Credit: ‘Jordan COVID-19 Testing Lab’ by USAID U.S. Agency for International Development via Flickr (CC BY-NC 2.0 DEED)

Key Issue Brief

Data, knowledge and information

This briefing summarises key issues identified by Covid Collective partners and academic literature around data, knowledge and information in the context of the Covid-19 pandemic response and recovery, and a sustainable, equitable future.


Key Issues

Diverse knowledge is critical to effective, equitable response and recovery

Despite newly reinvigorated and widely embraced calls for ‘evidence-based decision-making’ and lessons from previous global health crises, expert generated epidemiological, public health and biomedical knowledge was the dominant form of knowledge throughout the Covid-19 pandemic.

A lot of data and evidence already exists

Although social knowledge has been largely marginalised in the pandemic, particularly in the early days, much data has been generated as researchers, civil society, governments and others mobilised to generate it. However, key challenges stood – and continue to stand – in the way of existing knowledge being utilised for a more equitable (and effective) Covid-19 response and a sustainable and equitable future.

Knowledge gaps persist on vulnerable groups

While it is important for stakeholders to join up efforts to make better use of existing data, there remain major knowledge gaps.
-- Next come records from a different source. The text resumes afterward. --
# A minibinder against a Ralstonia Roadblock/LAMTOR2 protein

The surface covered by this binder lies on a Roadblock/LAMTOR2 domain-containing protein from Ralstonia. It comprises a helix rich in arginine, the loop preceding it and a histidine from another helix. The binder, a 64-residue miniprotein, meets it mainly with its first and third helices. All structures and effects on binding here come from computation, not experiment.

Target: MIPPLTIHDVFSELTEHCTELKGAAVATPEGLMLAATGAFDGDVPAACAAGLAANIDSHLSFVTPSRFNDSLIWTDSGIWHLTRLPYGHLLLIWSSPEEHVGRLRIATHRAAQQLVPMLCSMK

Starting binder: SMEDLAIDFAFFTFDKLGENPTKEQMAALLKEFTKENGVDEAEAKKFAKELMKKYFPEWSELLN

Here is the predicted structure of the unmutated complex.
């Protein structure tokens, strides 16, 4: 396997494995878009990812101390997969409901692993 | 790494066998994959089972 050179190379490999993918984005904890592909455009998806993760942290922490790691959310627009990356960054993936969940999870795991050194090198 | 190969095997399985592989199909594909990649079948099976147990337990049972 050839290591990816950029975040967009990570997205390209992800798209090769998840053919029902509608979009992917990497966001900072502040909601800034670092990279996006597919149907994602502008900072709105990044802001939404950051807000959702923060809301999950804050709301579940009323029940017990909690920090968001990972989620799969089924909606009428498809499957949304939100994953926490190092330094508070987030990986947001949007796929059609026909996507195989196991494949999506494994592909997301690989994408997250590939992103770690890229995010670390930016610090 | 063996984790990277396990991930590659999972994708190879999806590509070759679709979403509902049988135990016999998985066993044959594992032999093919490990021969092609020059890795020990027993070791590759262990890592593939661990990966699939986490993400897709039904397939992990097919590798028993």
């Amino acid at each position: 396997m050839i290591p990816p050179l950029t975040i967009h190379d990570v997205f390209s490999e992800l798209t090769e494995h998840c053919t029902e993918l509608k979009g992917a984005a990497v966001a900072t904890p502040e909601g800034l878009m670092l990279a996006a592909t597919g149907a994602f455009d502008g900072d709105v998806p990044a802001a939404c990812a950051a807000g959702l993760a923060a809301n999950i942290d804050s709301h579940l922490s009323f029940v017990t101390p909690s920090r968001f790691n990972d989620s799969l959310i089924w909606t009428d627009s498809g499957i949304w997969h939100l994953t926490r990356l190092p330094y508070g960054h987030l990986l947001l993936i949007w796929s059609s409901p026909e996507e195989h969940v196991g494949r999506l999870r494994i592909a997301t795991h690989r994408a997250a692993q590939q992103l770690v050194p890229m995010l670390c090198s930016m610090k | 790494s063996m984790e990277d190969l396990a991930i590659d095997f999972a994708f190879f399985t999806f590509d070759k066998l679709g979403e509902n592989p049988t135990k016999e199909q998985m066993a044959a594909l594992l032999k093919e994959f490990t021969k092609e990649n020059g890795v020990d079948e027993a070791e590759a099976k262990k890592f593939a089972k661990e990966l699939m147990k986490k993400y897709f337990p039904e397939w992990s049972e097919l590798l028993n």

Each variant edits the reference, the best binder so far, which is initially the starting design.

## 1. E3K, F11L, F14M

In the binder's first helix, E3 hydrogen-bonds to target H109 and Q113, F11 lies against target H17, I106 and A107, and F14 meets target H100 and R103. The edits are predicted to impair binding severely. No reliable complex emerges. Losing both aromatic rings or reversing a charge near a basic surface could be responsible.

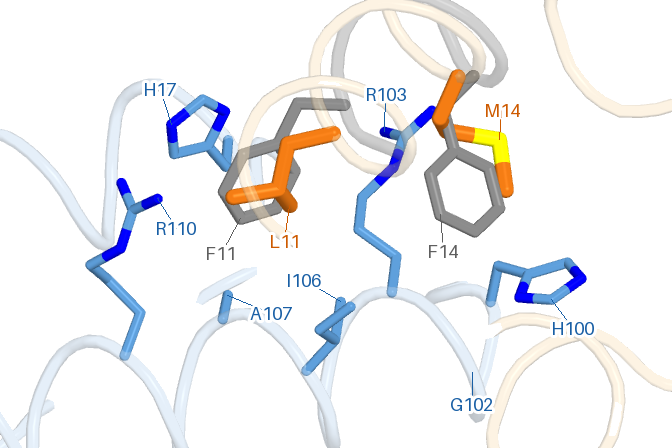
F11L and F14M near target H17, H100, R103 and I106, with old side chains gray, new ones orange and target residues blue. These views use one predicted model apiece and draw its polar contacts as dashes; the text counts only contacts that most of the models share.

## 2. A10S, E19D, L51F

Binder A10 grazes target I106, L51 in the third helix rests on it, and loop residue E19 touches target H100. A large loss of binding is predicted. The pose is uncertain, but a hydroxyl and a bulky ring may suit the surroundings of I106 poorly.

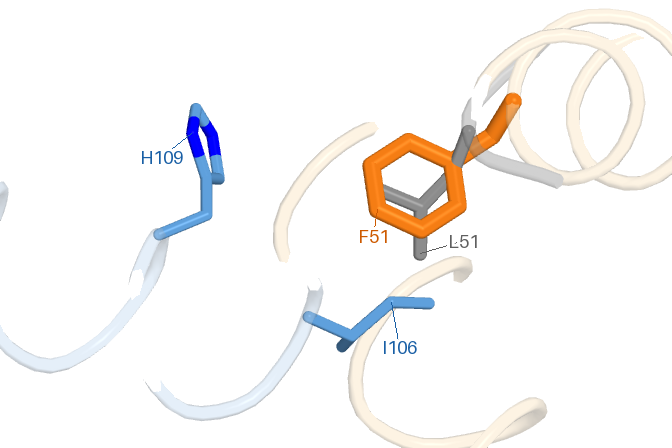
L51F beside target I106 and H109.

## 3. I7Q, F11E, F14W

This is the case on a global scale, as well as on national and local scales, particularly in relation to the lived experiences, challenges, priorities, perspectives and capacities of vulnerable groups.

Ethics of data collection and knowledge production

Informed consent, dignity, rights, privacy and inclusion – including the direct involvement and leadership of local people – are central issues to knowledge creation.